In bDMARD-naïve patients with PsA and active plaque PsO, ixekizumab and adalimumab showed comparable efficacy at Week 24 in terms of percentage of patients achieving ≥50% or ≥70% improvement in clinical components, and in patient-reported outcomes of the ACR composite measure.
Head-to-head studies may provide valuable guidance to physicians in selecting optimal treatment and allow to formulate more precise evidence-based treatment guidelines.  Ixekizumab is a high-affinity monoclonal antibody selectively targeting interleukin-17A  that is approved for the treatment of moderate-to-severe plaque psoriasis (PsO), active psoriatic arthritis (PsA), and active ankylosing spondylitis. [3,4] SPIRIT-H2H is the first head-to-head (H2H) superiority trial in active PsA, which demonstrated the superiority of ixekizumab over adalimumab on a combined endpoint at Week 24. 

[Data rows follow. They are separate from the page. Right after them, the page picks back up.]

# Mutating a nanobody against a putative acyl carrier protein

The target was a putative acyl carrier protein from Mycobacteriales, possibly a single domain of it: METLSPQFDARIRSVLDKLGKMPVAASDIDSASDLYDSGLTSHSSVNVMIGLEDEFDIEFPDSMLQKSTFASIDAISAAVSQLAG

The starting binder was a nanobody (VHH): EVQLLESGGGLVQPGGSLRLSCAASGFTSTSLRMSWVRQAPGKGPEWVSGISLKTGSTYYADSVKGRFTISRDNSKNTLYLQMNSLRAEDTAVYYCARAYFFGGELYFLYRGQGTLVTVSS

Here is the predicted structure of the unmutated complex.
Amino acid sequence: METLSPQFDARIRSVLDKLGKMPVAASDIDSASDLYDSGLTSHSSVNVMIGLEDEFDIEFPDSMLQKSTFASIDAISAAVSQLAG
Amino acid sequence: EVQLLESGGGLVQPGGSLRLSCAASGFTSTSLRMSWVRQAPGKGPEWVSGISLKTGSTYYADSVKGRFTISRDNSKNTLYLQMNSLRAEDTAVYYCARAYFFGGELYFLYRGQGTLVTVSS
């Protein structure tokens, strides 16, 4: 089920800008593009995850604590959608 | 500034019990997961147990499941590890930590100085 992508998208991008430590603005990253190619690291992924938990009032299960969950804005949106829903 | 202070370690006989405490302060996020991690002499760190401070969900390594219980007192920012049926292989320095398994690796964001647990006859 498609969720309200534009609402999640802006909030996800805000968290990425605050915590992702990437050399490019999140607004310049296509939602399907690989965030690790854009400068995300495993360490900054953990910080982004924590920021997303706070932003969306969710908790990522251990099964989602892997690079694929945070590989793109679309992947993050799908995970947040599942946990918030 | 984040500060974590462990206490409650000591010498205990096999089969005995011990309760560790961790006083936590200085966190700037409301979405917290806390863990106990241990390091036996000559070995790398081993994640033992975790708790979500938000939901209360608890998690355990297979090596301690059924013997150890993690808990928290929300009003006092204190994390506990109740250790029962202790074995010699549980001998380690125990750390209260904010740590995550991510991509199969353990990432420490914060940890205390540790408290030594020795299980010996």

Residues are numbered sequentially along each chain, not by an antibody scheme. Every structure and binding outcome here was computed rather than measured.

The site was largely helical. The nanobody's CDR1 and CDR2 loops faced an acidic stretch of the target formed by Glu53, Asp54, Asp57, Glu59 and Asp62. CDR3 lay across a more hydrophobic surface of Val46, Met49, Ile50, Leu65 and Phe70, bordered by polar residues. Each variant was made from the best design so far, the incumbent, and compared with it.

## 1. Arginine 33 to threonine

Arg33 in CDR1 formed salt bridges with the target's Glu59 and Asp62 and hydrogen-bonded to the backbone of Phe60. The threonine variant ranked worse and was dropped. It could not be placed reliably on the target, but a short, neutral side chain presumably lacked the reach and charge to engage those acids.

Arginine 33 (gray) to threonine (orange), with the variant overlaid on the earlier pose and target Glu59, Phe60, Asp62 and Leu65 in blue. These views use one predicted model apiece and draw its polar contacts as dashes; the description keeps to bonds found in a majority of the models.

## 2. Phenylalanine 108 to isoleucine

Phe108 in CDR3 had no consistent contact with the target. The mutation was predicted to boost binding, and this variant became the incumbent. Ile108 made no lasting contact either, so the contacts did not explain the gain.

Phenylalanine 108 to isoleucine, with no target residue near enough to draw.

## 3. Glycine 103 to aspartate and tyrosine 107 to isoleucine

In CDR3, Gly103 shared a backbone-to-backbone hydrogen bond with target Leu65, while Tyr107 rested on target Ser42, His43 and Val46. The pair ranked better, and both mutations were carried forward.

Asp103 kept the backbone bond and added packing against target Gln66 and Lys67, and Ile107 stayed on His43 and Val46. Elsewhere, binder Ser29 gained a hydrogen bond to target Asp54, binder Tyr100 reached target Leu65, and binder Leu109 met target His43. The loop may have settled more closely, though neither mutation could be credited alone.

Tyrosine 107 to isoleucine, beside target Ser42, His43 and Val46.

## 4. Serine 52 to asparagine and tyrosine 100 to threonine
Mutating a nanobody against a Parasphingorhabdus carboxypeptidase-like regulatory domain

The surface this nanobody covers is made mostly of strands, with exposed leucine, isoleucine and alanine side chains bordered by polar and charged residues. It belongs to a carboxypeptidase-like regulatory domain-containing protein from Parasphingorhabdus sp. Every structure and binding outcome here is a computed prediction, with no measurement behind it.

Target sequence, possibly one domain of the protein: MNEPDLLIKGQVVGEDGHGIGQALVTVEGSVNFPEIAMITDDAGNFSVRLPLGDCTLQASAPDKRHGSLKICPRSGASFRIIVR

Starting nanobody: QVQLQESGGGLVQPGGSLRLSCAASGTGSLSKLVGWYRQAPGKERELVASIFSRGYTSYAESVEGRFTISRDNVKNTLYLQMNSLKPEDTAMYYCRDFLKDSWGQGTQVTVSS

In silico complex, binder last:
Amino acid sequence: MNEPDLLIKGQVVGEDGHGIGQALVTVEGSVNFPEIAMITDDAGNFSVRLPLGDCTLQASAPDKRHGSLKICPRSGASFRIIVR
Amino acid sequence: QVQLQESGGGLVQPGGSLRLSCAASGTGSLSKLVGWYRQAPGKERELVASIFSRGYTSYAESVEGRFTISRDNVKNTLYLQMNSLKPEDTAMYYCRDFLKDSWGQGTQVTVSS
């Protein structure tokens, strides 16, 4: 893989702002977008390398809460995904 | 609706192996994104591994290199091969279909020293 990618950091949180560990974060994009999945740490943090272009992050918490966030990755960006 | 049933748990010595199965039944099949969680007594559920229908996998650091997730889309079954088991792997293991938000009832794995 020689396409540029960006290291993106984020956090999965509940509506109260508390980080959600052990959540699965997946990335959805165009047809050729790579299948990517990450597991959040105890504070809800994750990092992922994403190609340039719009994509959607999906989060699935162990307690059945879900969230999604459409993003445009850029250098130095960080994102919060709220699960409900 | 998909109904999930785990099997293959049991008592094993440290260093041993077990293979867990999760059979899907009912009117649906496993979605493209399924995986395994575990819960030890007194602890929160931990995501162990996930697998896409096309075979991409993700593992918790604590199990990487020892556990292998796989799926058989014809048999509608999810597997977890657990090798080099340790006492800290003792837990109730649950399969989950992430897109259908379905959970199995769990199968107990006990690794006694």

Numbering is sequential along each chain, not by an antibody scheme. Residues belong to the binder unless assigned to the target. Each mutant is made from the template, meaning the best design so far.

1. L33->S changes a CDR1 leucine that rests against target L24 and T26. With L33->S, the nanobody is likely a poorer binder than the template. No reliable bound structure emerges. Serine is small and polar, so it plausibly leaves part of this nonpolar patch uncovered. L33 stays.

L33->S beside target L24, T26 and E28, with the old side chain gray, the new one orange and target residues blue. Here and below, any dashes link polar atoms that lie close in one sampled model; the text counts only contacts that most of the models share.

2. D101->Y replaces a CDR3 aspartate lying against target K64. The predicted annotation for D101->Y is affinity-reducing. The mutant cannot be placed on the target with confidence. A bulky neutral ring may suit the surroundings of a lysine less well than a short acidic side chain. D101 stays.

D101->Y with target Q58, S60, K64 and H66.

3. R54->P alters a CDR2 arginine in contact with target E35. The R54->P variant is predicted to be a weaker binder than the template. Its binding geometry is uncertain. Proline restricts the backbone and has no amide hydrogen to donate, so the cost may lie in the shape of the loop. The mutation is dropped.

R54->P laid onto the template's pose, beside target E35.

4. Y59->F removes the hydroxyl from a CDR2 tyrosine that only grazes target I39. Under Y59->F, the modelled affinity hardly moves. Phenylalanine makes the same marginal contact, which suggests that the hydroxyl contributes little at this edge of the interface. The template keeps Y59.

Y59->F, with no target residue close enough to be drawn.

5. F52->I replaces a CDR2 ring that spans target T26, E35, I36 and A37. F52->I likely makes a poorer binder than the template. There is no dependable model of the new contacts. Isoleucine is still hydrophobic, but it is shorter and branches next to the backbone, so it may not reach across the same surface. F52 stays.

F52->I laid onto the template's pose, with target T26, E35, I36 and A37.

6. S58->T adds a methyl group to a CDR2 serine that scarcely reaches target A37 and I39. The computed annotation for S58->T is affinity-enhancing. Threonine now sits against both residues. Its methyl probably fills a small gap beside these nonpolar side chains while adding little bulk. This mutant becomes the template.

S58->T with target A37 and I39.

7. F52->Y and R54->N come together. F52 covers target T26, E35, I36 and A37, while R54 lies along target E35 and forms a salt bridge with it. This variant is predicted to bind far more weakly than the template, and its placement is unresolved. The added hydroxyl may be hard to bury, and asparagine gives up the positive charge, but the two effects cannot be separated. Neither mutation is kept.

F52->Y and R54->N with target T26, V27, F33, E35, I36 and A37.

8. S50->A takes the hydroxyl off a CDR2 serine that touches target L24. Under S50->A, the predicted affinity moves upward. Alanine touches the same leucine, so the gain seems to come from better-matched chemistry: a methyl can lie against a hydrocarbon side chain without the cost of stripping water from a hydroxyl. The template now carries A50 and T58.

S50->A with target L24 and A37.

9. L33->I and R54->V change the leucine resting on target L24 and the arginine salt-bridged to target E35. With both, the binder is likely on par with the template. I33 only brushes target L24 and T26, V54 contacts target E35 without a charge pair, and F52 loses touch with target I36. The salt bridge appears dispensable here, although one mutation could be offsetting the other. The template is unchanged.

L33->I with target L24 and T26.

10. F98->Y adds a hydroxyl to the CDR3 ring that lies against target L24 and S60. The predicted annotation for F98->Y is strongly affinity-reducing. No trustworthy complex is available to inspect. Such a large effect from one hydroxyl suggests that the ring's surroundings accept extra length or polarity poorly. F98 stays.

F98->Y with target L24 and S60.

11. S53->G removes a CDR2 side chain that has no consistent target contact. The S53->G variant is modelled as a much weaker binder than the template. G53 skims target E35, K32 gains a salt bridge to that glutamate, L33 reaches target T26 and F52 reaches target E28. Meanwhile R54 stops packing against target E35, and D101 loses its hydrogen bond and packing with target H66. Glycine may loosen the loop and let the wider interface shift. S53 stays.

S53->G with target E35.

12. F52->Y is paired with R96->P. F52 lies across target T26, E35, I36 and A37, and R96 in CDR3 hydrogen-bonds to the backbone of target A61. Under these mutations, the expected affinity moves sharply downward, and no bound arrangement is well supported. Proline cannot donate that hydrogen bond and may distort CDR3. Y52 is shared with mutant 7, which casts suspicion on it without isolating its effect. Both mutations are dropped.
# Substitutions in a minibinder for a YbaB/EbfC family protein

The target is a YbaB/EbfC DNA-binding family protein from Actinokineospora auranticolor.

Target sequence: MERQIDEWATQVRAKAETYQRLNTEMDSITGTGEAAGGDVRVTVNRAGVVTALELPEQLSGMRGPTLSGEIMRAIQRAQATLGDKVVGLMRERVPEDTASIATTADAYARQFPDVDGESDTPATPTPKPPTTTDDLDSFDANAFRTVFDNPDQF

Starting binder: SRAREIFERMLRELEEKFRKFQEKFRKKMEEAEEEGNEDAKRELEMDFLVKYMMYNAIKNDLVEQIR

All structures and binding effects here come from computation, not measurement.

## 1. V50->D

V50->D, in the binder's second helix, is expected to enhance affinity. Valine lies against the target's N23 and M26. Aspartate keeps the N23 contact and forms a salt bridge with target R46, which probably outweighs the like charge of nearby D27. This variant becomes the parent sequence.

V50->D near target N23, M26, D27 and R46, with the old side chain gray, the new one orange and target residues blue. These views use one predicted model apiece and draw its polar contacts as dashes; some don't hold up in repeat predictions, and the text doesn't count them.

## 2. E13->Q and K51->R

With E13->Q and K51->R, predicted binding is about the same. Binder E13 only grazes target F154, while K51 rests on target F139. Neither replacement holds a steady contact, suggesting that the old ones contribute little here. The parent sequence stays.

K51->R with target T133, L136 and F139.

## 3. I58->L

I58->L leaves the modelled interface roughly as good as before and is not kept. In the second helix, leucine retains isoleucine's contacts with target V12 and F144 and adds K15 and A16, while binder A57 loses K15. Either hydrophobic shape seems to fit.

To assess and compare the individual American College of Rheumatology (ACR) components (tender joint count (TJC), swollen joint count (SJC), C-reactive protein (CRP), HAQ-Disability Index (HAQ-DI), joint pain by visual analog scale (VAS), physician and patient global assessment) at Week 24 of ixekizumab and adalimumab treatment arms (SPIRIT-H2H trial).
An open-label study design with blinded outcome assessments was chosen to reduce the heavy burden of placebo injections on patients.
To be qualified as blinded assessor, physicians were required to have a minimum of 1 year of experience in TJC and SJC.
A total of 566 patients were randomized to receive either ixekizumab (n=283) or adalimumab (n=283) and followed up for 24 weeks.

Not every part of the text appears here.